Or what we really should be learning from this “threat.”
Tamara StClaire, COO, BaseHealth
Have you heard the rumors? The ones whispered among colleagues at industry networking events and on company conference calls?
Amazon is building its own electronic health record; Google is sequencing the DNA of a million people; Apple is turning its iPhone into a hub of diagnostic data. Facebook and Microsoft are lurking in healthcare’s shadows, too. And as far as executives of traditional healthcare companies are concerned, the sky is literally falling.
This conversation around the “Big 5” technology giants entering the healthcare market has accelerated to the point that Christina Farr’s entire beat at CNBC is dedicated to reporting on it. And the articles don’t disappoint:
Conventional “Business 101” wisdom is that large companies struggle to innovate. Per Stanford lecturer Maxwell Wessel in the Harvard Business Review, the same practices that ensure mature companies deliver meaningful earnings to shareholders “also minimize the types and scale of innovation that can be pursued.” Instead, paradigm-shifting technologies come from startups — more agile operations laser-focused on identifying a problem and bringing a solution to the market.
And yet the Big 5 are bucking the trend. They’re threatening paradigm shifts, and doing so in an industry that in the last 20 years has struggled mightily to adopt technology at the rate that’s enabled most other industries to become infinitely more consumer-friendly.
Instead of fearing the disruption these companies will bring to healthcare, we should instead study how they are approaching the industry differently. We can embrace the Big 5 and learn a great deal from them in the process.
Key Learnings From The Big Five
- Innovation can be grass roots
Before joining BaseHealth as chief operating officer, I served as the chief innovation officer within Xerox’s healthcare business group. My team and I developed 3 horizons of innovations that included next generation solutions and also embraced mid and long-term strategies. We tested our ideas and built use cases, and we socialized these among important stakeholders at the company.
This approach worked well, and I’m proud of what we accomplished. But innovation does not need to happen in this type of formal, centralized manner.
Amazon epitomizes a decentralized approach to innovation. Instead of appointing a chief innovation officer, each potential employee is asked to describe something they’ve invented. Whether big or small, CEO Jeff Bezos says he “wants to know that they will try new things.”

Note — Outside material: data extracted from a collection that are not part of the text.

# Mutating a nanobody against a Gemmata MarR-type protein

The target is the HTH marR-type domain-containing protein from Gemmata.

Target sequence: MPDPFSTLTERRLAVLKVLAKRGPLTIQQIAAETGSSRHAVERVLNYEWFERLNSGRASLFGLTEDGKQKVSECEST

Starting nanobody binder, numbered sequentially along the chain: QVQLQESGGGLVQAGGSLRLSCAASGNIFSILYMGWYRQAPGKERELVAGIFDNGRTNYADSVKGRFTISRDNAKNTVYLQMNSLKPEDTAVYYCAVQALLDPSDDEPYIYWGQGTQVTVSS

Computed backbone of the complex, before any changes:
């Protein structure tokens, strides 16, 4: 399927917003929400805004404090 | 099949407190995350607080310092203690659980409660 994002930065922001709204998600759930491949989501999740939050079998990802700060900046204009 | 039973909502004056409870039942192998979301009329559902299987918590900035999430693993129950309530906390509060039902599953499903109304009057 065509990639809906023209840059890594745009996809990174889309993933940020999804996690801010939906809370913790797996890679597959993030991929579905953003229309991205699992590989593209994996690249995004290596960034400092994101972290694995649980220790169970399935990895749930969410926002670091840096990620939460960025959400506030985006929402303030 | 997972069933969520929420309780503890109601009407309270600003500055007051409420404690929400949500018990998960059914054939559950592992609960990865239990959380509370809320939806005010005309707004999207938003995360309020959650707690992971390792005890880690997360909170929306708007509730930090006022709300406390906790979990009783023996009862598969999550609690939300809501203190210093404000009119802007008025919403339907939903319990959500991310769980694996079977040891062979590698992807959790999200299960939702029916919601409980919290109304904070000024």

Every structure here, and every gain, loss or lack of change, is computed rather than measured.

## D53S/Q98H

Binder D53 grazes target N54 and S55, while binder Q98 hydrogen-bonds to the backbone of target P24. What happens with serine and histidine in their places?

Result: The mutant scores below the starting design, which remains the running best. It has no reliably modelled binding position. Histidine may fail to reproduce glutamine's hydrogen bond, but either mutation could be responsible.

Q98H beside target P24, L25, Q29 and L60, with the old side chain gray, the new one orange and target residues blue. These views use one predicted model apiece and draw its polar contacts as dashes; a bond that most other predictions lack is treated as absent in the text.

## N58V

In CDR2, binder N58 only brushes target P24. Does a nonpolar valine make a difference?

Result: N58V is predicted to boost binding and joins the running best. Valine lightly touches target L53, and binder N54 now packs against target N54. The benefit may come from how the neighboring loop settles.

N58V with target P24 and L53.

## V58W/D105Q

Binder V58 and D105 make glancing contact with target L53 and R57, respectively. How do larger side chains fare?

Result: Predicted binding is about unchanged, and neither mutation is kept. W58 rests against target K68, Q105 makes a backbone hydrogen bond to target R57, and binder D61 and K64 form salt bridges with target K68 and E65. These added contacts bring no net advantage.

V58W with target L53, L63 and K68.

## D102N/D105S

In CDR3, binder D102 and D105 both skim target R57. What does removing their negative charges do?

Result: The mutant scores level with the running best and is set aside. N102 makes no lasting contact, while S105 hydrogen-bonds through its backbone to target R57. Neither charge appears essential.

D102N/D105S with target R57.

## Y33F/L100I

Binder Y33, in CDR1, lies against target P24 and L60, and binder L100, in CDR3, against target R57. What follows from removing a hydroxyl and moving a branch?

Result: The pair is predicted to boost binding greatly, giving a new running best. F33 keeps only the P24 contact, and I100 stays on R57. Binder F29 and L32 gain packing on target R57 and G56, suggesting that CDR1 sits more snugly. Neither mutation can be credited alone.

Once hired, there’s no shortage of opportunity to do just that. In fact, the company’s internal website features a virtual idea box, where employees can submit new ideas whenever inspiration strikes. “Two-pizza teams” have also become famous at Amazon; teams composed of employees from all different functions small enough to be fed by two pizzas. In what is essentially Amazon’s version of Facebook’s Hackathon, these teams are provided an innovation challenge and asked to work together to develop a solution.
2. Shoot for the moon
It would be easy to think of Facebook as a simple social network, Amazon a bookstore, Microsoft an office productivity company, Apple a manufacturer of mobile phones and Google a search engine.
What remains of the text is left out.